▸ Supplied material
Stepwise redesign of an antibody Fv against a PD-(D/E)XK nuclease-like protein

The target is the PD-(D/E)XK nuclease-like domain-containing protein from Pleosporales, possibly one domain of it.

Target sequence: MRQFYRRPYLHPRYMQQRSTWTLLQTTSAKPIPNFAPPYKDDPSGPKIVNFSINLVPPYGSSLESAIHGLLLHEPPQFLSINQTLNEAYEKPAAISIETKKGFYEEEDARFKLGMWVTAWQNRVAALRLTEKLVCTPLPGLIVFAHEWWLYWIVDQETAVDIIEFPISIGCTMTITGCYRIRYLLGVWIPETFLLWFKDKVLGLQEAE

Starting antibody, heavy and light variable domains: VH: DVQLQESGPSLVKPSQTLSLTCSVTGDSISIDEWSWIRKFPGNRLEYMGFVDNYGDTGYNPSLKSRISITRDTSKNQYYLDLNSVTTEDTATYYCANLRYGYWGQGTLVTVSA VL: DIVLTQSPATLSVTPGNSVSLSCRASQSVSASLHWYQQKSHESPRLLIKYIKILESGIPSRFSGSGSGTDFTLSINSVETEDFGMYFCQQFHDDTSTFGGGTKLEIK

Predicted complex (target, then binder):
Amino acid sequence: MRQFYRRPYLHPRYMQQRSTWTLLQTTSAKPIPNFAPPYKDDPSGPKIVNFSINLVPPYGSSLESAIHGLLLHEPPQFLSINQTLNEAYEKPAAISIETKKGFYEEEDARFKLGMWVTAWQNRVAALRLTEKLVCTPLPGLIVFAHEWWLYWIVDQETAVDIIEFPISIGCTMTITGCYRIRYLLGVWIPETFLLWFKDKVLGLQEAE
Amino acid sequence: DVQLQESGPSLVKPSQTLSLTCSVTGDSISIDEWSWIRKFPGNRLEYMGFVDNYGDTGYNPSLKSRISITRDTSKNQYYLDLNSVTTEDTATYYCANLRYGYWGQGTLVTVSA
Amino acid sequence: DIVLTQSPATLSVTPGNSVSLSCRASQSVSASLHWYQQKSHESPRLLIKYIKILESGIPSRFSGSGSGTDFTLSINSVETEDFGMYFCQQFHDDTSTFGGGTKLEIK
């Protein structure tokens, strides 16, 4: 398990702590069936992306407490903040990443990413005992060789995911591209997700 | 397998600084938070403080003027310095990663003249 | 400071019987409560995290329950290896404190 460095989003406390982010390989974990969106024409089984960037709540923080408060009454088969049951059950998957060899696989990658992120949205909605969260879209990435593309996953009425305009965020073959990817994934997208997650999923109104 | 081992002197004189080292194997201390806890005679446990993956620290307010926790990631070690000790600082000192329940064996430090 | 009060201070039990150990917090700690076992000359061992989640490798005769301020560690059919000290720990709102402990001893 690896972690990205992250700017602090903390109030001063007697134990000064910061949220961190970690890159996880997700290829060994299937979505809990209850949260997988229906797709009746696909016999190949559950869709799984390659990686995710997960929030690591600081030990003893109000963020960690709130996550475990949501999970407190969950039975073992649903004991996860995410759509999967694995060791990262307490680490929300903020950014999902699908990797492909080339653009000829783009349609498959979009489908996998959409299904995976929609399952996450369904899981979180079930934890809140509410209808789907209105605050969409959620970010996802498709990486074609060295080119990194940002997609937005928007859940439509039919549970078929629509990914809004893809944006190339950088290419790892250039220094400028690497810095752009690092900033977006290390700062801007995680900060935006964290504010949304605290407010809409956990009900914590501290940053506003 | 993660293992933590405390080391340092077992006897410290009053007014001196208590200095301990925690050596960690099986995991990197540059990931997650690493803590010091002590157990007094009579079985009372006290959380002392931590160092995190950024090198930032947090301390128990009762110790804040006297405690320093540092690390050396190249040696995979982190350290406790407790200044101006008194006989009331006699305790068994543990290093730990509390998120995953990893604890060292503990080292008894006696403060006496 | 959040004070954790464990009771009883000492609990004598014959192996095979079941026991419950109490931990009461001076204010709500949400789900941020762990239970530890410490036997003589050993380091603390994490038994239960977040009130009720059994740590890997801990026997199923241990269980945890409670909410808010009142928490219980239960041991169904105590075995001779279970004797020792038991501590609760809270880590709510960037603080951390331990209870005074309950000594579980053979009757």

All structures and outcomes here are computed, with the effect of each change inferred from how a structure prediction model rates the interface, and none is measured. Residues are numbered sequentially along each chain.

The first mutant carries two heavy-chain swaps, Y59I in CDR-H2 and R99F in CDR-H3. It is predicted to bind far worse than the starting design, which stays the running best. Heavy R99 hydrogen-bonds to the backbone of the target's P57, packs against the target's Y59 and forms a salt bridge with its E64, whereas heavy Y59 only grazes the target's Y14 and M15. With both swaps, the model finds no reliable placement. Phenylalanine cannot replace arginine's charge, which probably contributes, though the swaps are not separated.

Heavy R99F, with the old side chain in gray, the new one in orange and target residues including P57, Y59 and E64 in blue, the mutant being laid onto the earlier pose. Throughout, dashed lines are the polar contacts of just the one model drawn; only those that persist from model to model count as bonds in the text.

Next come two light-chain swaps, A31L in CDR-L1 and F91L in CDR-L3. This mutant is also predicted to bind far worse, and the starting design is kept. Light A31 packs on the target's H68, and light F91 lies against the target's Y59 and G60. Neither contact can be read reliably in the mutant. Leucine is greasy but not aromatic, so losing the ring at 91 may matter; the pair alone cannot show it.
==
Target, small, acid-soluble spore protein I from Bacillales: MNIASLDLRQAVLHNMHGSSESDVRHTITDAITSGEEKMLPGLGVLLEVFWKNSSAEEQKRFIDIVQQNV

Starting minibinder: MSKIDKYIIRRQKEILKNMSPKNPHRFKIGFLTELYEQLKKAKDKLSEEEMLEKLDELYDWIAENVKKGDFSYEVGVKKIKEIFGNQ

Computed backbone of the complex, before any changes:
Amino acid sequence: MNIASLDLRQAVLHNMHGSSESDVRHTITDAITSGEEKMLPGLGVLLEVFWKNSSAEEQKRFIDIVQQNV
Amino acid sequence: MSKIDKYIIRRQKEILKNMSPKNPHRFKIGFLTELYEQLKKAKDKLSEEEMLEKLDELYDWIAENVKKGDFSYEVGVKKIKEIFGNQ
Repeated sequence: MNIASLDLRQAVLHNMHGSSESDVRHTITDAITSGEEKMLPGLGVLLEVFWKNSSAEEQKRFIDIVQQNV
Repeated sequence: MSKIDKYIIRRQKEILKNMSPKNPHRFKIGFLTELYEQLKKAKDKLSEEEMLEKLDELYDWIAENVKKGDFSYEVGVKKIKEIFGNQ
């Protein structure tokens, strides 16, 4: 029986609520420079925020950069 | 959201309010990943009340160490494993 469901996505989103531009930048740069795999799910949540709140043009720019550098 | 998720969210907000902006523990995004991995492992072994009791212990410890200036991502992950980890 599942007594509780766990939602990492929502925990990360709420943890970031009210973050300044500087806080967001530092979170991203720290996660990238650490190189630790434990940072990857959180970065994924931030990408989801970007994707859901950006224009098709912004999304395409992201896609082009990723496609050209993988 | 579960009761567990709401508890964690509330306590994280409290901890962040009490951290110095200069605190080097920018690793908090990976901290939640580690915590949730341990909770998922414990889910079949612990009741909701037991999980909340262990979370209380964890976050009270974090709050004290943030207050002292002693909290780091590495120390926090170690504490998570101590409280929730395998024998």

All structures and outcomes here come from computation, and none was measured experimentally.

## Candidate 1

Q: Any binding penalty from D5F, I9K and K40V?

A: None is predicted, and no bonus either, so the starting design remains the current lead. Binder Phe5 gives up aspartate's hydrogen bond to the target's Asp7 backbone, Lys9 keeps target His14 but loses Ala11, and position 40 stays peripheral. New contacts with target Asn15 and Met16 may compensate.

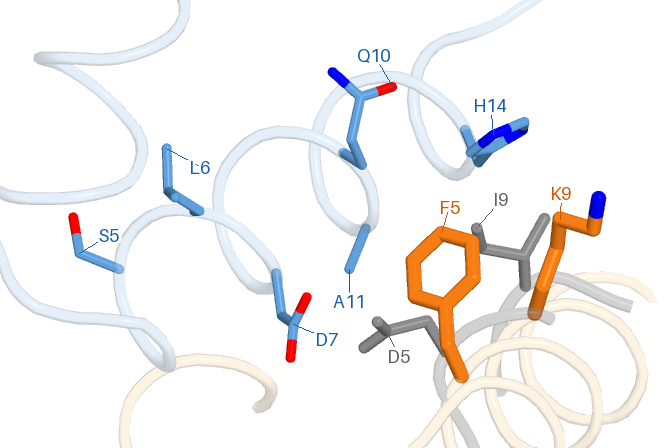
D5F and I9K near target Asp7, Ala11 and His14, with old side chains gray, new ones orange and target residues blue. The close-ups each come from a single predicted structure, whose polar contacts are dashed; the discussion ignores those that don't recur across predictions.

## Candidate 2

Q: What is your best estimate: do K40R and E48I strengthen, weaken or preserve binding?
==
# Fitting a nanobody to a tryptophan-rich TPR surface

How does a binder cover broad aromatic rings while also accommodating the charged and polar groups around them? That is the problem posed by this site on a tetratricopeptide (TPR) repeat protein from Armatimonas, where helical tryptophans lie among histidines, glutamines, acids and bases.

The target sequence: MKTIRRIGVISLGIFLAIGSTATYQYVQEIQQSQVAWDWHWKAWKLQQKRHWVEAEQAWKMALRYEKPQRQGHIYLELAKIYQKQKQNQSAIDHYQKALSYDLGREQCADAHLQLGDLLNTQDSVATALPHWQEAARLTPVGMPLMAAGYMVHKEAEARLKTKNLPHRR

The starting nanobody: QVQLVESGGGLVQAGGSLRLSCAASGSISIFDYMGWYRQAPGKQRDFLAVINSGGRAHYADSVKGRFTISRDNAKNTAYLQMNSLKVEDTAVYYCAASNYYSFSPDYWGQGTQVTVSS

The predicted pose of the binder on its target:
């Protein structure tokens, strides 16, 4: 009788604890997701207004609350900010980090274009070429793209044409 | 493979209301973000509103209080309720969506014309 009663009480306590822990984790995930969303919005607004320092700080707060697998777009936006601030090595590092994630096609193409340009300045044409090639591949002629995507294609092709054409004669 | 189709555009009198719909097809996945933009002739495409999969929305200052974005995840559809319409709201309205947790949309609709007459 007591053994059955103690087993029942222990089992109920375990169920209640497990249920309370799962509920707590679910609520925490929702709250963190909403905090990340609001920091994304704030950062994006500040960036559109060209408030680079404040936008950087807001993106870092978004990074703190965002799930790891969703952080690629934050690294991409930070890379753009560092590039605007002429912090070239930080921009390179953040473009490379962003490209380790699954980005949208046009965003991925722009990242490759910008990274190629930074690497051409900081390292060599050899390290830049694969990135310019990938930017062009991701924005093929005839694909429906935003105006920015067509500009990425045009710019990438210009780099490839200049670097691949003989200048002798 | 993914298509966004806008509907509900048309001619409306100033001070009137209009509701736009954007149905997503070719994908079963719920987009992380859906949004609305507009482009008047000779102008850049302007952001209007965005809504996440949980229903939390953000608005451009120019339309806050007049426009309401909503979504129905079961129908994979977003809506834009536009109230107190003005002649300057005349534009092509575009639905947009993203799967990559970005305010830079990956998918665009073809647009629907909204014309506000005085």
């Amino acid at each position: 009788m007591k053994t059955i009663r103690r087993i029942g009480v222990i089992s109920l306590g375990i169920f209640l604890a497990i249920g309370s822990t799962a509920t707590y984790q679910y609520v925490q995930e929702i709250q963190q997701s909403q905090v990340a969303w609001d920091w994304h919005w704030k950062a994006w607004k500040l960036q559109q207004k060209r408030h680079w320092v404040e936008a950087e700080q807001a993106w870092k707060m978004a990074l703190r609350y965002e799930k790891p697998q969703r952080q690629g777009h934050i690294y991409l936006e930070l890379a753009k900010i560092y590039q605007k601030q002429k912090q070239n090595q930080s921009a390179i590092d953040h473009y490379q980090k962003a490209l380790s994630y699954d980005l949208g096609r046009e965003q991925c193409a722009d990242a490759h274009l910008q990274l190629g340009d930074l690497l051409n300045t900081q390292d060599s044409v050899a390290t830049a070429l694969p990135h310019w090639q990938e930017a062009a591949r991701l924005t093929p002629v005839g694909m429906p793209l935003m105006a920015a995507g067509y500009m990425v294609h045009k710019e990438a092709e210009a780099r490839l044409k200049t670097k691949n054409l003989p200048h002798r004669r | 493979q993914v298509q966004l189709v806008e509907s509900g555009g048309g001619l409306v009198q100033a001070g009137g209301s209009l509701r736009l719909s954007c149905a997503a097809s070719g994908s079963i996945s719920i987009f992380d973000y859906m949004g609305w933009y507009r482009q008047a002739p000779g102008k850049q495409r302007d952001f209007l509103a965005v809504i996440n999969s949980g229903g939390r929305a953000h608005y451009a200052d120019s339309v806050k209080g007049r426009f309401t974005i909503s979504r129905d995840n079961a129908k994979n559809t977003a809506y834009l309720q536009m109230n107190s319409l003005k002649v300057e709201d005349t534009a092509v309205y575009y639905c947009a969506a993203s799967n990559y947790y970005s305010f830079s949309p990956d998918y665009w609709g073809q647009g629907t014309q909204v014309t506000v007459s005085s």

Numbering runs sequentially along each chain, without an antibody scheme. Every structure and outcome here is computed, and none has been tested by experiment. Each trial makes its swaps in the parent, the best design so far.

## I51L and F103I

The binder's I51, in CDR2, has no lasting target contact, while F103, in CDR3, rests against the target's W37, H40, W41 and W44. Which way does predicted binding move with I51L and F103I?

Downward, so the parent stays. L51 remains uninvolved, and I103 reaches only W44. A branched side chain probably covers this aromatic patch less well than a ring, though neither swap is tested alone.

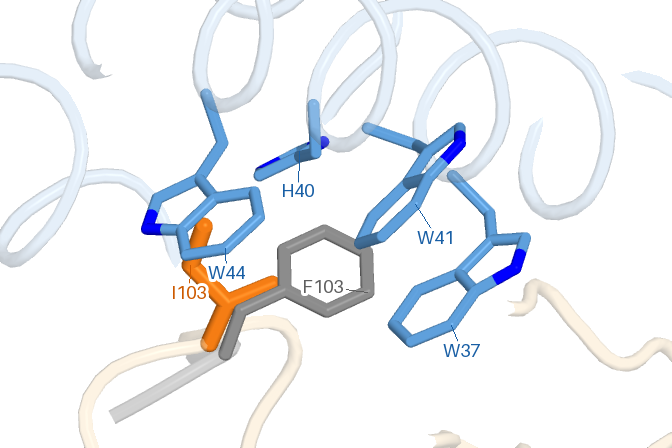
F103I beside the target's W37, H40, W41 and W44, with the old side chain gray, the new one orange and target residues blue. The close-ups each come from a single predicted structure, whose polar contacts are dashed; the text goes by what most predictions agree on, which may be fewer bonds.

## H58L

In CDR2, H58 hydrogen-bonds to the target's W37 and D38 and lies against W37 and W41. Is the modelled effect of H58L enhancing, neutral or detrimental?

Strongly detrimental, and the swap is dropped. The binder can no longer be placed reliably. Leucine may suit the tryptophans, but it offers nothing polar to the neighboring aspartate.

▸ What is needed
Above are the lines; repeat exactly the ones from the line containing "Stepwise redesign of" down to the line containing "Predicted complex (target, then", both inclusive.

▸ Solved exercise
Stepwise redesign of an antibody Fv against a PD-(D/E)XK nuclease-like protein

The target is the PD-(D/E)XK nuclease-like domain-containing protein from Pleosporales, possibly one domain of it.

Target sequence: MRQFYRRPYLHPRYMQQRSTWTLLQTTSAKPIPNFAPPYKDDPSGPKIVNFSINLVPPYGSSLESAIHGLLLHEPPQFLSINQTLNEAYEKPAAISIETKKGFYEEEDARFKLGMWVTAWQNRVAALRLTEKLVCTPLPGLIVFAHEWWLYWIVDQETAVDIIEFPISIGCTMTITGCYRIRYLLGVWIPETFLLWFKDKVLGLQEAE

Starting antibody, heavy and light variable domains: VH: DVQLQESGPSLVKPSQTLSLTCSVTGDSISIDEWSWIRKFPGNRLEYMGFVDNYGDTGYNPSLKSRISITRDTSKNQYYLDLNSVTTEDTATYYCANLRYGYWGQGTLVTVSA VL: DIVLTQSPATLSVTPGNSVSLSCRASQSVSASLHWYQQKSHESPRLLIKYIKILESGIPSRFSGSGSGTDFTLSINSVETEDFGMYFCQQFHDDTSTFGGGTKLEIK

Predicted complex (target, then binder):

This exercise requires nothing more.